When clinicians consider what to do for a given patient, the results of studies that use a placebo control condition should not be conflated with those that use no treatment or watchful waiting conditions. Patients being cared for by physicians who are prescribing treatments that are expected to work have a better chance of benefitting than individuals who are enrolled in a clinical trial and receive a double-blind placebo, who in turn have at least twice the chance of remitting as a study participant who is allocated to a waiting list.6Thus, the decision to treat includes both the modest specific benefit of the intervention and the substantial nonspecific benefits associated with receiving care.

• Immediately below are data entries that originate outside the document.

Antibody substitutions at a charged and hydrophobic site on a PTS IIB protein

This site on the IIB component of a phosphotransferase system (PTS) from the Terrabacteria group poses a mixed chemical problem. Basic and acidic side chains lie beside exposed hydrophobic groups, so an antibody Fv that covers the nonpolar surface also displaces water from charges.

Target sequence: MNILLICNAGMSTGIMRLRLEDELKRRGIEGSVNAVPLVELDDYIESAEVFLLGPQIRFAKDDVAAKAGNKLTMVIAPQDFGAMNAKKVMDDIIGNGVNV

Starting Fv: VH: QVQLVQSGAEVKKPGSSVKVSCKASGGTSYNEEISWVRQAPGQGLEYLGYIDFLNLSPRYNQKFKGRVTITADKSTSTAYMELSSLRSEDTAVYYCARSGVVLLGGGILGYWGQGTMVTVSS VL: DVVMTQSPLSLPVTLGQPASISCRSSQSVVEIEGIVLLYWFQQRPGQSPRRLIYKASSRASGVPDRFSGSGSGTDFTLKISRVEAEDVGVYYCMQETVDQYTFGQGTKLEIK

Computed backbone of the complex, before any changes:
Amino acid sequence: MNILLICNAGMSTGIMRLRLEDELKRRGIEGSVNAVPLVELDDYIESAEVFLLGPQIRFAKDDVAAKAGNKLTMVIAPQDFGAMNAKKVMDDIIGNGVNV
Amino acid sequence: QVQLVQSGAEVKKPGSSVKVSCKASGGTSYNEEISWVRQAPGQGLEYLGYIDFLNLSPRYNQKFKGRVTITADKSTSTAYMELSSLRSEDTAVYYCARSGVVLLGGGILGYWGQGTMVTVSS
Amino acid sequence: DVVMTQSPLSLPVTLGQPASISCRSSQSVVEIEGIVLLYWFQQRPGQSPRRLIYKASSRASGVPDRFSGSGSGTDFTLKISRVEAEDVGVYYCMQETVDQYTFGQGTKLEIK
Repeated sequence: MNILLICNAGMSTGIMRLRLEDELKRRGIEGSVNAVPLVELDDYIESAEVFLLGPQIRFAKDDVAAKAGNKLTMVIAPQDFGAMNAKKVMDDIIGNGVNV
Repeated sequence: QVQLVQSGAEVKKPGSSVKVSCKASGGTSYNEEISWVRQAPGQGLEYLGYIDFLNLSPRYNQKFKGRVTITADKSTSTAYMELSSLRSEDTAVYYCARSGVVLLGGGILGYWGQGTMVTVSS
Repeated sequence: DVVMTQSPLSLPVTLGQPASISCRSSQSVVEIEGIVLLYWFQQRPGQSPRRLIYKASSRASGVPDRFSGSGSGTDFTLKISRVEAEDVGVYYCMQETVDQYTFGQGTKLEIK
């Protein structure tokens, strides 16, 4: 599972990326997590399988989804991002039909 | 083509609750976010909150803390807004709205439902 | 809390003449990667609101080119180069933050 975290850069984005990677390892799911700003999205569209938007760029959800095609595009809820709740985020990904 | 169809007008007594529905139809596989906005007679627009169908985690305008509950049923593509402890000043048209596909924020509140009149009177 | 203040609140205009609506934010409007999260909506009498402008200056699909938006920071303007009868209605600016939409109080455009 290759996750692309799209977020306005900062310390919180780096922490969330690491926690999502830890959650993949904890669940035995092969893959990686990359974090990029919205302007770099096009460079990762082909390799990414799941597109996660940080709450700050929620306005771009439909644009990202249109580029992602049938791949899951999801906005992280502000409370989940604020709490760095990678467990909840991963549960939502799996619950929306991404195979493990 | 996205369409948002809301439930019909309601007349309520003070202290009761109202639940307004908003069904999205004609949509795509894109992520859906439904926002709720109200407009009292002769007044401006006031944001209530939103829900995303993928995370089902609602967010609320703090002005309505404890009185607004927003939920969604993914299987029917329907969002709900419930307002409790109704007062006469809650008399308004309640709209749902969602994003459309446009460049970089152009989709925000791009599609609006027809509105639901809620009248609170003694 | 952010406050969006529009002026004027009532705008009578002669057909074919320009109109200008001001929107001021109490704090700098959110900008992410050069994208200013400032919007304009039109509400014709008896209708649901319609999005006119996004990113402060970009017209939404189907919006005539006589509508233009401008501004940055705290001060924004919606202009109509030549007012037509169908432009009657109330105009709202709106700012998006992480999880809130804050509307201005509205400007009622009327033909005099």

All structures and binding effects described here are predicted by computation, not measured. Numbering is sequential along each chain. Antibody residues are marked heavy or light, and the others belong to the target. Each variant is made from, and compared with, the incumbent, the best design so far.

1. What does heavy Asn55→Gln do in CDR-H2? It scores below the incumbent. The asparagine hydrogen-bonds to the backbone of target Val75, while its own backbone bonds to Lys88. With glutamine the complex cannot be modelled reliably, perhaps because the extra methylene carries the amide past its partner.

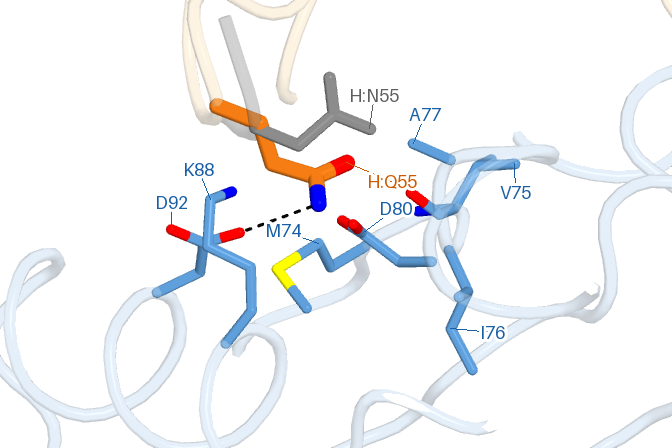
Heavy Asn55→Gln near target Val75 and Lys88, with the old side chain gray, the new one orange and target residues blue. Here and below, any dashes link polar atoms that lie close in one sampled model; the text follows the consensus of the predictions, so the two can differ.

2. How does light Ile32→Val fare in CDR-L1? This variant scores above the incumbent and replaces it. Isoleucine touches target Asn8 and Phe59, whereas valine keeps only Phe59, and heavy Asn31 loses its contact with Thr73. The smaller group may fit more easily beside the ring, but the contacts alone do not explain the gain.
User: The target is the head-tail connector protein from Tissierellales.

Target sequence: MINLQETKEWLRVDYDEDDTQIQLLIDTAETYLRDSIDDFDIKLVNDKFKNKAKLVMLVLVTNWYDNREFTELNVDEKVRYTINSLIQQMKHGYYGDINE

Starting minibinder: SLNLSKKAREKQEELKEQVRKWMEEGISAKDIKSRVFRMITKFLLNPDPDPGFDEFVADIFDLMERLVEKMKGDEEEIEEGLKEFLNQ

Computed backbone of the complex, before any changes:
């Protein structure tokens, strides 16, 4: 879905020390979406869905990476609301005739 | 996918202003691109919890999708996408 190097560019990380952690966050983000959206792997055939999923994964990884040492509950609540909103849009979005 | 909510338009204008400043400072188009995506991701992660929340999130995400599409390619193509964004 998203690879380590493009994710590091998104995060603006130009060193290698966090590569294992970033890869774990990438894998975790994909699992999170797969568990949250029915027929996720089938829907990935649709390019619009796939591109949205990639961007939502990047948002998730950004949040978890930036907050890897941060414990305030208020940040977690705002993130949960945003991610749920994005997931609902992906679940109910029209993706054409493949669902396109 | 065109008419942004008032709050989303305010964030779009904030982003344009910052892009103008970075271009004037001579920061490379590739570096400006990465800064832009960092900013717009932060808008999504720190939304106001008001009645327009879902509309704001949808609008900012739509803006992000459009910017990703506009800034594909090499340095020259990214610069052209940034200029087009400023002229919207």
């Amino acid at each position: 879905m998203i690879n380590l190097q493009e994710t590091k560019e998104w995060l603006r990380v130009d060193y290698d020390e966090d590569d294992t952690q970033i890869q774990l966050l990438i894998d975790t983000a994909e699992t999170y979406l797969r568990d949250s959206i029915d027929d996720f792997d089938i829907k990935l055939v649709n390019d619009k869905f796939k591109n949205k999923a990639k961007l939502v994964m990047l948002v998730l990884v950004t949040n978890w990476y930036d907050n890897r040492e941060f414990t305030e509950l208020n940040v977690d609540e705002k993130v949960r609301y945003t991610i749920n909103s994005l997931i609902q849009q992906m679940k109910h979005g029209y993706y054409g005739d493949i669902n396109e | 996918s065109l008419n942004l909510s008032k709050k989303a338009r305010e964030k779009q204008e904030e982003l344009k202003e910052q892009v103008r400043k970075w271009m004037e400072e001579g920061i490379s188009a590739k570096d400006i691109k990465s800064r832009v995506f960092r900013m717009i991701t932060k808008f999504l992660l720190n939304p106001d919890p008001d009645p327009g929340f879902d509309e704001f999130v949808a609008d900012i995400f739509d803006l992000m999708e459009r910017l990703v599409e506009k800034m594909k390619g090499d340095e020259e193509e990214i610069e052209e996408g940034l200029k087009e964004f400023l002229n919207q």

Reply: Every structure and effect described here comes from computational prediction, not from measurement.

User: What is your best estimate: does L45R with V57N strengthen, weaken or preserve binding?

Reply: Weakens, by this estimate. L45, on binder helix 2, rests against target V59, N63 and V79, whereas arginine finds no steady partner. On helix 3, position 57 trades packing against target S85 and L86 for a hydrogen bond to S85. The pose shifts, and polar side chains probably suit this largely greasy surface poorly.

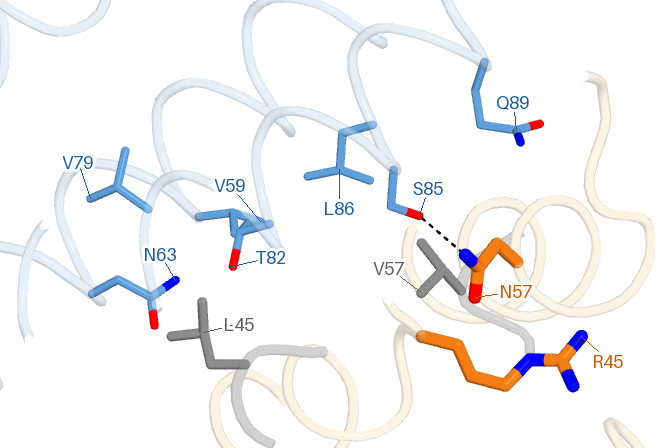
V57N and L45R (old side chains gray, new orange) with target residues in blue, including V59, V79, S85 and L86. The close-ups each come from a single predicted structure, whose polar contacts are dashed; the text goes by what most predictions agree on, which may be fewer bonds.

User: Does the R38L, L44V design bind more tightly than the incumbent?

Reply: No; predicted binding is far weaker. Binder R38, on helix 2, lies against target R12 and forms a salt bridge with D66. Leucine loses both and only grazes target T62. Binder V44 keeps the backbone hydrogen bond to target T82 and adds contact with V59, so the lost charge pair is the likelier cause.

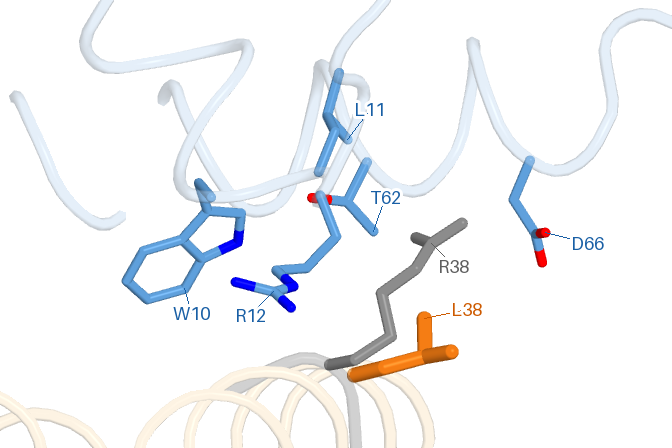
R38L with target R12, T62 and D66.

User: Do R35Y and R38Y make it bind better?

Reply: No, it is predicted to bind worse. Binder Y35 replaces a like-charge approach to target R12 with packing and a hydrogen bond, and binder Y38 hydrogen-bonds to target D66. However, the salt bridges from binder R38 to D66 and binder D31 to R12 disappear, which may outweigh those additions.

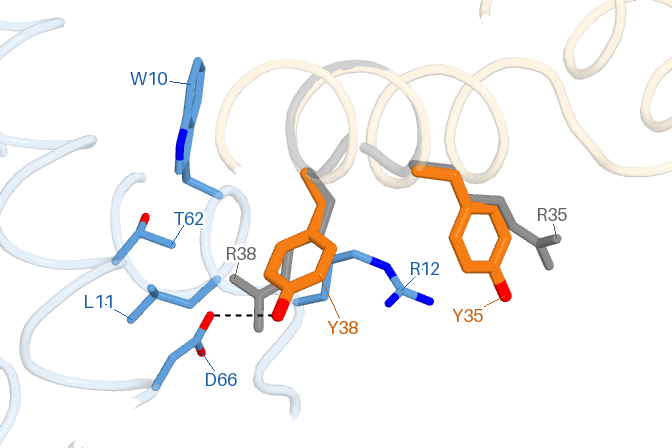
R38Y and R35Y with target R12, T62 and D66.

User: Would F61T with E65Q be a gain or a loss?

It also may be true that patients respond better to treatments that are matched to their preferences and that preference may matter more for patients who have more severe and persistent depressive episodes.10 In this regard, the USPSTF’s updated recommendations, which emphasize both newer-generation antidepressants and empirically supported psychotherapies, either singly or in combination, make good clinical sense and are fully consistent with contemporary North American practice guidelines.11,12 Care systems also need to take into account that some patients will not respond to multiple adequate trials of standard antidepressants or psychotherapies and may require sequential trials of alternate or more complex treatment regimens.13
Until there are better methods to match patients with specific forms of treatment, the best hope to improve on a B grade for patients with depression may be to adapt care systems to respond more flexibly and decisively to key events that are associated with nonadherence or treatment failure. For example, if the clinicians working within a collaborative care model could rapidly incorporate the information that an initial prescription was not filled or was not refilled, it may be possible to diminish the chances that nonadherence will compromise treatment outcome. Likewise, given evidence that nonresponse is predicted by a lack of symptom improvement during the first 14 days of therapy,14 web-based monitoring of symptoms early in the course of therapy may enable physicians and other mental health professionals to intervene more rapidly and reduce the chances of treatment failure. The same approach to ongoing care could be used to facilitate a more timely transition through treatment algorithms13 and more expeditious referral to specialty care.